The response must contain every line below in which "effects" appears.

··········

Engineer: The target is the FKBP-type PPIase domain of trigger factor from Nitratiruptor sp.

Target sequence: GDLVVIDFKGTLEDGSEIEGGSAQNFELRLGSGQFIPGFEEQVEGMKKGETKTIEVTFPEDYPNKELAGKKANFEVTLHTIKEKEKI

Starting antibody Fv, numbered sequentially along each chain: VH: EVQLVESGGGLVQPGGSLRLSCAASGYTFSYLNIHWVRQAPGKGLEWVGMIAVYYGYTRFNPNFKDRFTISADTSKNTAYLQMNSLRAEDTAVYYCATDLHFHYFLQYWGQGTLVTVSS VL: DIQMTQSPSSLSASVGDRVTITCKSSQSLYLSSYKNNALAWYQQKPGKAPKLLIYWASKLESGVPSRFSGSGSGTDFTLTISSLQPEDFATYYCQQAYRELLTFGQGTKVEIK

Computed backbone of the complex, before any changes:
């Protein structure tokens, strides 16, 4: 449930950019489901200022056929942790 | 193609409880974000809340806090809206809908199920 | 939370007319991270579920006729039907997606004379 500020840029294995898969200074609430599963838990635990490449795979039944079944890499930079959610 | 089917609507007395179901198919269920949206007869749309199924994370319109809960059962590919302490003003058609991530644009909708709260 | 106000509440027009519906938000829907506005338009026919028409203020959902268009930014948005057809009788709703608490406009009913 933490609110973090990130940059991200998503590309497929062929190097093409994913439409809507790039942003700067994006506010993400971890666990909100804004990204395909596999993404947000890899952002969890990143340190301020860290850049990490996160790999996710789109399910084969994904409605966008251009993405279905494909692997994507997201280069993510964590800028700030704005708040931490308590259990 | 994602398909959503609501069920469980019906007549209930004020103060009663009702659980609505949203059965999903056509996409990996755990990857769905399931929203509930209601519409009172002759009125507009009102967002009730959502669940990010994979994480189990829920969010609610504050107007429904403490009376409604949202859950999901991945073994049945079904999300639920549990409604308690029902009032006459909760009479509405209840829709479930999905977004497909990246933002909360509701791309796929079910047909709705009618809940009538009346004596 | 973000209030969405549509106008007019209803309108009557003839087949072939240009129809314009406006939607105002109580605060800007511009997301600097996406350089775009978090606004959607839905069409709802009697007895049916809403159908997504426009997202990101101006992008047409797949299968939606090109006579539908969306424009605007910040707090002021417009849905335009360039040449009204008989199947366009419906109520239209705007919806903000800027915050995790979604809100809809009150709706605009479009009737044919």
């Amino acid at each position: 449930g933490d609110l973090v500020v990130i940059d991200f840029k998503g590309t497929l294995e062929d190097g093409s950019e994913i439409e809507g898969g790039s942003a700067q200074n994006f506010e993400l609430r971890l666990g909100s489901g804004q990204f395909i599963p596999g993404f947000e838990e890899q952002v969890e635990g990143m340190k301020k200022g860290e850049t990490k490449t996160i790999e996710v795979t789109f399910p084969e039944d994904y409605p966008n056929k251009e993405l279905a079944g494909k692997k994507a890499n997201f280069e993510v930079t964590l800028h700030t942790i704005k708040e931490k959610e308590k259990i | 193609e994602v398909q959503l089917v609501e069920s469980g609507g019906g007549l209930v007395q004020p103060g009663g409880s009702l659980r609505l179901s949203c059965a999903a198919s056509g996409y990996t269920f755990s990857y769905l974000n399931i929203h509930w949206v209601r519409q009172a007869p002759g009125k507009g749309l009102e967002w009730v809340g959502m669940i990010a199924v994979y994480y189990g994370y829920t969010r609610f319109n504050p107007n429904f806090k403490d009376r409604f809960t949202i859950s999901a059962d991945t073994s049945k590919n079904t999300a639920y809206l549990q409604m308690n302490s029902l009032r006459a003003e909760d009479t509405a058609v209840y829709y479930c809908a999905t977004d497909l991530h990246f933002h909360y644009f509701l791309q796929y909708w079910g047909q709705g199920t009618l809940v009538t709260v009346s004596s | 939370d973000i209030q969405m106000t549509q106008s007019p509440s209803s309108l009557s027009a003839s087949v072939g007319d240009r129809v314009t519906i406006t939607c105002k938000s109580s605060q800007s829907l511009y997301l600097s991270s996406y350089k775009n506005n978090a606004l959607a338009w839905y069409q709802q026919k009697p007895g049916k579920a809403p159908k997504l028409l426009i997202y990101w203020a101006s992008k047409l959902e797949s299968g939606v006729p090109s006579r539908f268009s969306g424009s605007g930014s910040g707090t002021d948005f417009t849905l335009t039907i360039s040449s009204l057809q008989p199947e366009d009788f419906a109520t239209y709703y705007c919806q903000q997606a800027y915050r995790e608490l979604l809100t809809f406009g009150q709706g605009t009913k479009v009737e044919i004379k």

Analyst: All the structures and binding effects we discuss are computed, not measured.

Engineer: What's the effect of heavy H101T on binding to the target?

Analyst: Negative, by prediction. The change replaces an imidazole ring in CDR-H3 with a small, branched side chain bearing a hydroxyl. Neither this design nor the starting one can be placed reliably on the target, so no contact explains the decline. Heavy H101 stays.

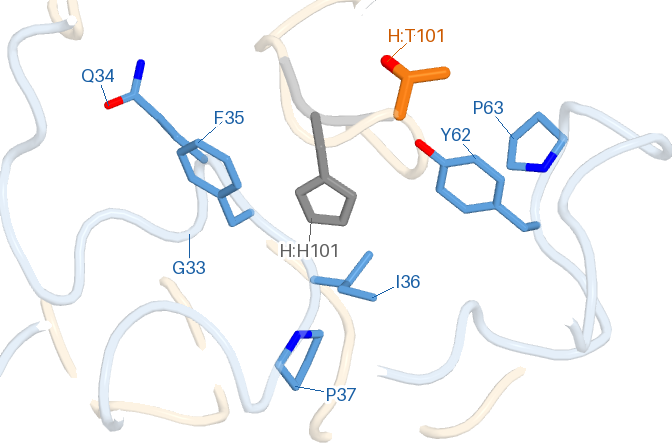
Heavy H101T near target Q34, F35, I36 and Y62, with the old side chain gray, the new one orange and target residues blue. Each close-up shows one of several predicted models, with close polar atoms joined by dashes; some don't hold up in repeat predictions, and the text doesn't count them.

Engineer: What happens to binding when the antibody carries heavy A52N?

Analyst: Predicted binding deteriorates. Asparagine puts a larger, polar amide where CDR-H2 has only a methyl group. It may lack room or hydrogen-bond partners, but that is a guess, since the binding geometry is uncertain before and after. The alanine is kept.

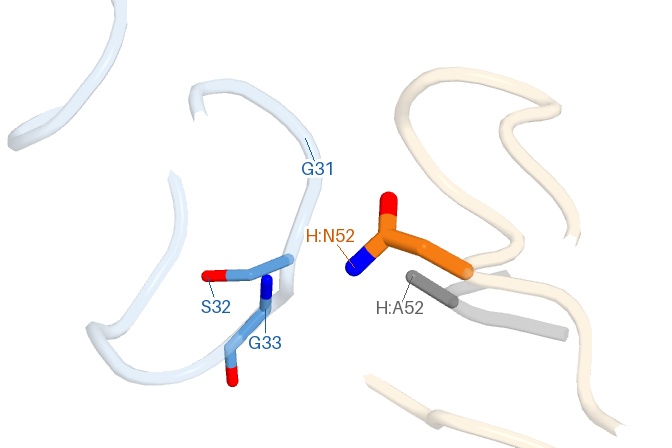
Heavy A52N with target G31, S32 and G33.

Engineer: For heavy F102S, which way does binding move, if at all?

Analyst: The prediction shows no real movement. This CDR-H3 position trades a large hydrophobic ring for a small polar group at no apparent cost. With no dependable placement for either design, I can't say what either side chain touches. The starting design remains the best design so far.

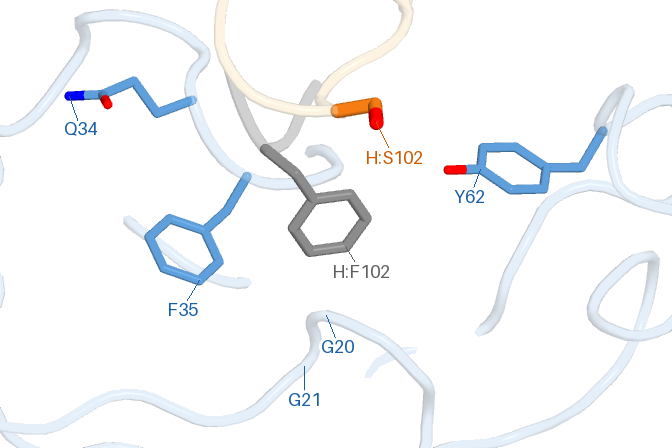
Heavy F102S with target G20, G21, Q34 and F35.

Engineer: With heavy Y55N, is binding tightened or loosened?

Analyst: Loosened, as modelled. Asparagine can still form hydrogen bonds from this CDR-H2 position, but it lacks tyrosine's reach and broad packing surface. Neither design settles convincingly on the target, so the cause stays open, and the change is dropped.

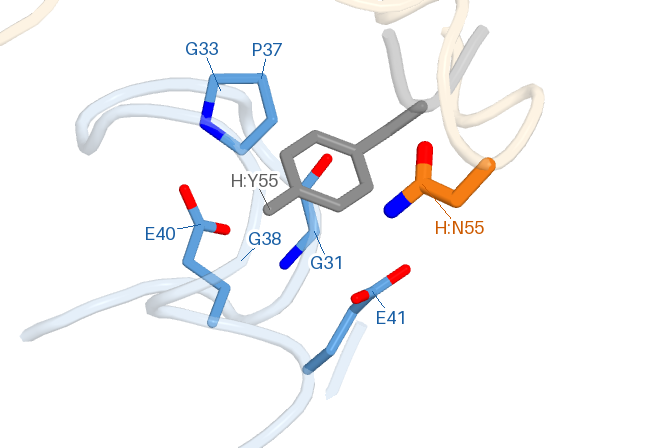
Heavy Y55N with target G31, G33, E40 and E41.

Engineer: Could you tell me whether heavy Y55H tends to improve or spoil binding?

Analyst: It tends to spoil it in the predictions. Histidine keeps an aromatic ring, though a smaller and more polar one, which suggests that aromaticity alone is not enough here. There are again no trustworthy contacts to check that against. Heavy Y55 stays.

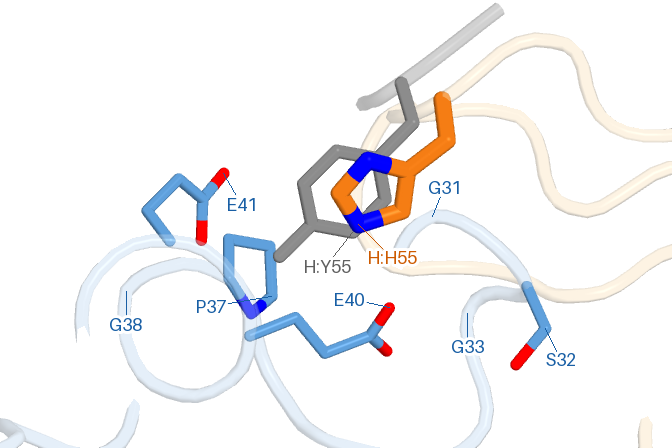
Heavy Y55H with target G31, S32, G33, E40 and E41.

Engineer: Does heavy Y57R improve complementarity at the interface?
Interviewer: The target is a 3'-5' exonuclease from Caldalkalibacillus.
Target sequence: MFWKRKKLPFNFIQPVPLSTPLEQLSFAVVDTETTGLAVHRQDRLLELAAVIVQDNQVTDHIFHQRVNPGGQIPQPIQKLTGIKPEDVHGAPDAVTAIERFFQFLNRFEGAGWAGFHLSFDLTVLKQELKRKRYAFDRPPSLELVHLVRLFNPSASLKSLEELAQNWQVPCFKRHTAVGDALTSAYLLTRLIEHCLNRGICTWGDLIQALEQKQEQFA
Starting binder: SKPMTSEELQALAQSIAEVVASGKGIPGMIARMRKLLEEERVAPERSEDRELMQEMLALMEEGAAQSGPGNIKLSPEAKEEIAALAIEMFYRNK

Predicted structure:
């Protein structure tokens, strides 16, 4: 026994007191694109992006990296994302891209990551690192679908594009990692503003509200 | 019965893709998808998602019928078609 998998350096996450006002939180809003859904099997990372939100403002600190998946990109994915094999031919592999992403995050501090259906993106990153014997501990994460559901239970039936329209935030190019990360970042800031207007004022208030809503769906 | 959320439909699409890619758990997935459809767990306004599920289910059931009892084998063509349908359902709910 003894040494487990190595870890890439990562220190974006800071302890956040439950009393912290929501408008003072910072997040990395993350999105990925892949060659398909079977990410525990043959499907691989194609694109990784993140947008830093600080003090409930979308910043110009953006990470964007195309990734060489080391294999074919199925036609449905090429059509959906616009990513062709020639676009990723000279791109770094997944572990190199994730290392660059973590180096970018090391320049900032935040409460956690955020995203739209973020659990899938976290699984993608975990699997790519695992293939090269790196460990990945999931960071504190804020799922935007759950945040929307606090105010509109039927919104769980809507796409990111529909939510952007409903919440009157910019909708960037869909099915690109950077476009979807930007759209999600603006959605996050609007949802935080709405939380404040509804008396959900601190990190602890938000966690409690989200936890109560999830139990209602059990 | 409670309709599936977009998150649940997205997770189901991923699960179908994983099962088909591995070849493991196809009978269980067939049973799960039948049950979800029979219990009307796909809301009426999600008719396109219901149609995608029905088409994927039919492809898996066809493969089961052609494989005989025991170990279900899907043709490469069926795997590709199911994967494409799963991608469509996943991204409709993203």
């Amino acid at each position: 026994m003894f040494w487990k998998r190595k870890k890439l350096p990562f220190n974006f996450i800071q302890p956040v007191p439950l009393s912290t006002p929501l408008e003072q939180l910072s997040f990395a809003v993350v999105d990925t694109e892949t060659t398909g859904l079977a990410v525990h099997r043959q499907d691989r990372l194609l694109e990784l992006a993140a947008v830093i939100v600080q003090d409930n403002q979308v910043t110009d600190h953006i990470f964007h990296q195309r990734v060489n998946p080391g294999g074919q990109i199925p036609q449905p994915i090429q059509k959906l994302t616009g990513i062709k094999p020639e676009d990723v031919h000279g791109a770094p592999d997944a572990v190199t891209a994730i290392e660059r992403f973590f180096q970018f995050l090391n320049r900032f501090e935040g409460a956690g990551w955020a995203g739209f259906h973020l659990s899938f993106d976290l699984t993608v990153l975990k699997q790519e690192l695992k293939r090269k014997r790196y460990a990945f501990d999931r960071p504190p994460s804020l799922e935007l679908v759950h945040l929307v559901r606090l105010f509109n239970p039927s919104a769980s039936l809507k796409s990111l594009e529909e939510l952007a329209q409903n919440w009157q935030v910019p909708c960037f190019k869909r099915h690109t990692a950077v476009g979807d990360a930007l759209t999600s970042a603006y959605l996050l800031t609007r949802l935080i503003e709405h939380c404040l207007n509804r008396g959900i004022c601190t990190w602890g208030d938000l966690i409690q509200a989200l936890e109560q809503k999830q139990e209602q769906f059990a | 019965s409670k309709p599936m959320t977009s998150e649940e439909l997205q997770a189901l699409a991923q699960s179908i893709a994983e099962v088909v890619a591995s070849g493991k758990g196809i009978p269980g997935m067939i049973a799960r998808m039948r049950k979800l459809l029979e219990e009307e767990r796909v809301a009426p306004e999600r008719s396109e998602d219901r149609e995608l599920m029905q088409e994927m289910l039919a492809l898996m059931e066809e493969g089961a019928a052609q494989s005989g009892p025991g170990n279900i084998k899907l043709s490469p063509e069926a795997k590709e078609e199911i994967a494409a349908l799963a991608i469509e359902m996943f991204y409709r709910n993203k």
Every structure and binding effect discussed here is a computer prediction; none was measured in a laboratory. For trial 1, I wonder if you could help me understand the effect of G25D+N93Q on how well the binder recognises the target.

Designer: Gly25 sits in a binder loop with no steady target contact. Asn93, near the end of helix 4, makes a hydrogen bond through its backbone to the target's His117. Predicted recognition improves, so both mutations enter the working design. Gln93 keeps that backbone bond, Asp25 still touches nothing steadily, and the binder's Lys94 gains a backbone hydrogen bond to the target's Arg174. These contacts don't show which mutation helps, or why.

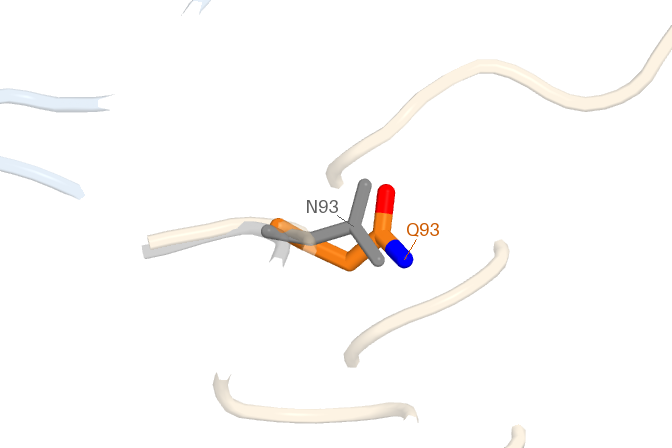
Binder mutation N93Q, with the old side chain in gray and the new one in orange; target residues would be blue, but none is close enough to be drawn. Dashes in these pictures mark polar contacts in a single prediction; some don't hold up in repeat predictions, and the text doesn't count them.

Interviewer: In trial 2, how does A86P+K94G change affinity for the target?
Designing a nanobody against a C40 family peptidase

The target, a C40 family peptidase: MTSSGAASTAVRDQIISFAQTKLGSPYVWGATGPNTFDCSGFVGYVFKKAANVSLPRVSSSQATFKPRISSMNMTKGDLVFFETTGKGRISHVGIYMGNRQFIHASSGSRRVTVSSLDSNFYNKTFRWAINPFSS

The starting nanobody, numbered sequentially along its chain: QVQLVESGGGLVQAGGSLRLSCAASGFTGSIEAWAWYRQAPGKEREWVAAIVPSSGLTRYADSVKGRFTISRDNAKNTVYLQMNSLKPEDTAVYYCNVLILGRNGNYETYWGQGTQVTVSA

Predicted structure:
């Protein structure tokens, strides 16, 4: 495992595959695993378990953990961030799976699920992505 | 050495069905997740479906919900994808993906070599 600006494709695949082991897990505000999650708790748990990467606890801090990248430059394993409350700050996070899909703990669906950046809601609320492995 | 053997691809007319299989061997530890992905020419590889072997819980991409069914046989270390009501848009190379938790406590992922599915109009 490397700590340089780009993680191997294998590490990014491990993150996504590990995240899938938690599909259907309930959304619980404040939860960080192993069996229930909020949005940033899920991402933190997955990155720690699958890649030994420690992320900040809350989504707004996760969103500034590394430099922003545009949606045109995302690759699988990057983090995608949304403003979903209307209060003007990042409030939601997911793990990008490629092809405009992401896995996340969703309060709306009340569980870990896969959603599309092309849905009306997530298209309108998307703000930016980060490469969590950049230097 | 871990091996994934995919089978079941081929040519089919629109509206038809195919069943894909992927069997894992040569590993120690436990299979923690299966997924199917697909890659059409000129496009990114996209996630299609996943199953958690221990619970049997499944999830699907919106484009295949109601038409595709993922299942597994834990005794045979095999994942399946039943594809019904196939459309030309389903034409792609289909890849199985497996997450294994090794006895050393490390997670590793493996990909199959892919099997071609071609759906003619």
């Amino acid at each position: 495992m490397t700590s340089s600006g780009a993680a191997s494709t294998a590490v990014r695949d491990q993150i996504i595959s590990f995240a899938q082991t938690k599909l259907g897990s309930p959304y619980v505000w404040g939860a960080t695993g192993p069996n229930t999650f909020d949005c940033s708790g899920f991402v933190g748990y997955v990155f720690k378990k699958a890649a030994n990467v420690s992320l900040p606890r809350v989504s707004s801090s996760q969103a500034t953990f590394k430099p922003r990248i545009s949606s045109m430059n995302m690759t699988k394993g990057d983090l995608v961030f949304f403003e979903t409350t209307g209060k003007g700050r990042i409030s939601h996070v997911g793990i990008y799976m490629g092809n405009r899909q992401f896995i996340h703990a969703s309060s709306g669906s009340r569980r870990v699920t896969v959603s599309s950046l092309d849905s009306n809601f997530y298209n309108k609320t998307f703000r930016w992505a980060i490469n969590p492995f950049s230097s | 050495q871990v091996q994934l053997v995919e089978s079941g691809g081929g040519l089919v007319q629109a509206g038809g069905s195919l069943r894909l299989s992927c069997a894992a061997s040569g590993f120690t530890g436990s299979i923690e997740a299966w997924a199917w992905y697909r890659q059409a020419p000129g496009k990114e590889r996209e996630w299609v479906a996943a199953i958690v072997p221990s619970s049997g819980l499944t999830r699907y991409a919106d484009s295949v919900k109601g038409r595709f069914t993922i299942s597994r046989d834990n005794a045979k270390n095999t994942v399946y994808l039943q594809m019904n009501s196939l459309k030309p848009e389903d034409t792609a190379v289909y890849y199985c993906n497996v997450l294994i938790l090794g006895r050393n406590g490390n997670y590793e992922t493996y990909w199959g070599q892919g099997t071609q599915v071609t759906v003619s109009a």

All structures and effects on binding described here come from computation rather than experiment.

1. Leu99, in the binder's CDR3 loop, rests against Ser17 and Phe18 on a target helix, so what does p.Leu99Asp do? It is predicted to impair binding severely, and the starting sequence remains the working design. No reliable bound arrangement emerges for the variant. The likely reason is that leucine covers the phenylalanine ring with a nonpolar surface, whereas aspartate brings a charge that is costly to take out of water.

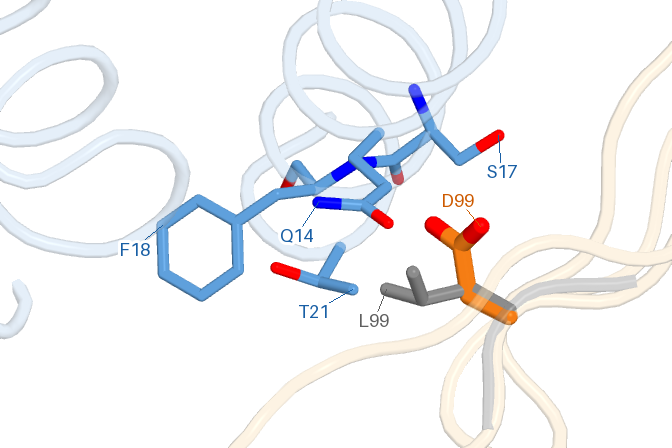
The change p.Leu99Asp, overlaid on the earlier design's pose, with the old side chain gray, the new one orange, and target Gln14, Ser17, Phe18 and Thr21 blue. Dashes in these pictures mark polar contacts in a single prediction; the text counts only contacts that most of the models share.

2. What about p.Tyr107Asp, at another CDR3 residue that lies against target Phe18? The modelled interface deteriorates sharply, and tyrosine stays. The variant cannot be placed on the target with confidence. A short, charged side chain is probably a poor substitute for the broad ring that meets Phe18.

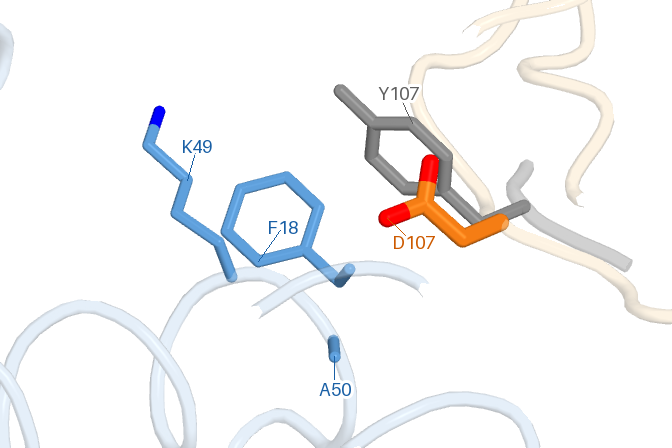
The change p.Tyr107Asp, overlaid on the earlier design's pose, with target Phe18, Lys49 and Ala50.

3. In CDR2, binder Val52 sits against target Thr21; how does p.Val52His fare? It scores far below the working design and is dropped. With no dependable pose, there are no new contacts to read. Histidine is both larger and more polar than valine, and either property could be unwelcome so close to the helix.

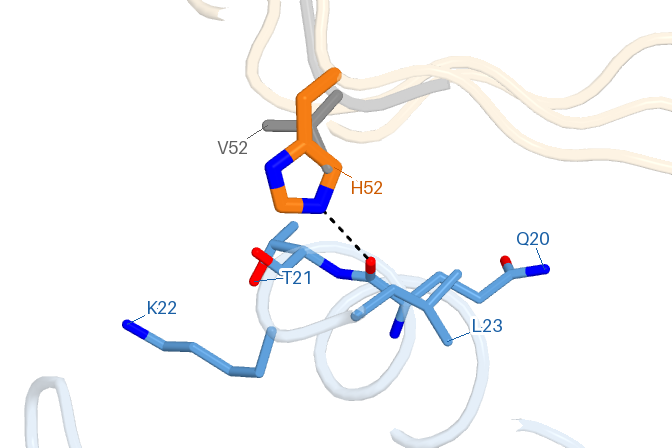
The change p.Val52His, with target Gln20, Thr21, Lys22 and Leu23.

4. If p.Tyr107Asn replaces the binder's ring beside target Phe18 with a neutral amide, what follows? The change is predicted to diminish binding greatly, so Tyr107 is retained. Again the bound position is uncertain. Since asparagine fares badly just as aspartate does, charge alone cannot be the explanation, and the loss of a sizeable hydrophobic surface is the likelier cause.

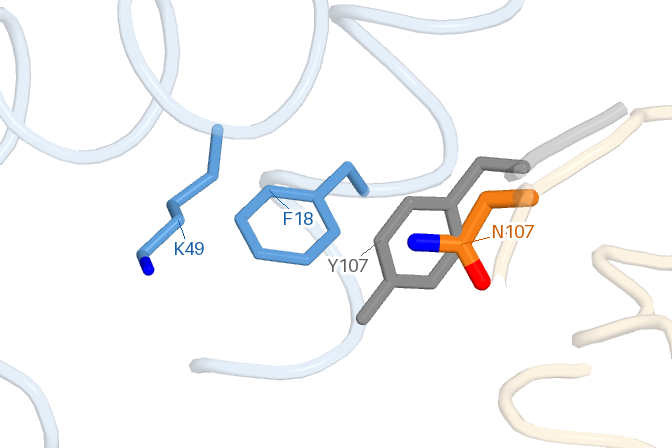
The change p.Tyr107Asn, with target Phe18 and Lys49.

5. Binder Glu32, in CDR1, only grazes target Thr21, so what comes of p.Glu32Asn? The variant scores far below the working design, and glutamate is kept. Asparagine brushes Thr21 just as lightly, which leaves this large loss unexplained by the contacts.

··········

* Answer space *
Analyst: All the structures and binding effects we discuss are computed, not measured.
All structures and effects on binding described here come from computation rather than experiment.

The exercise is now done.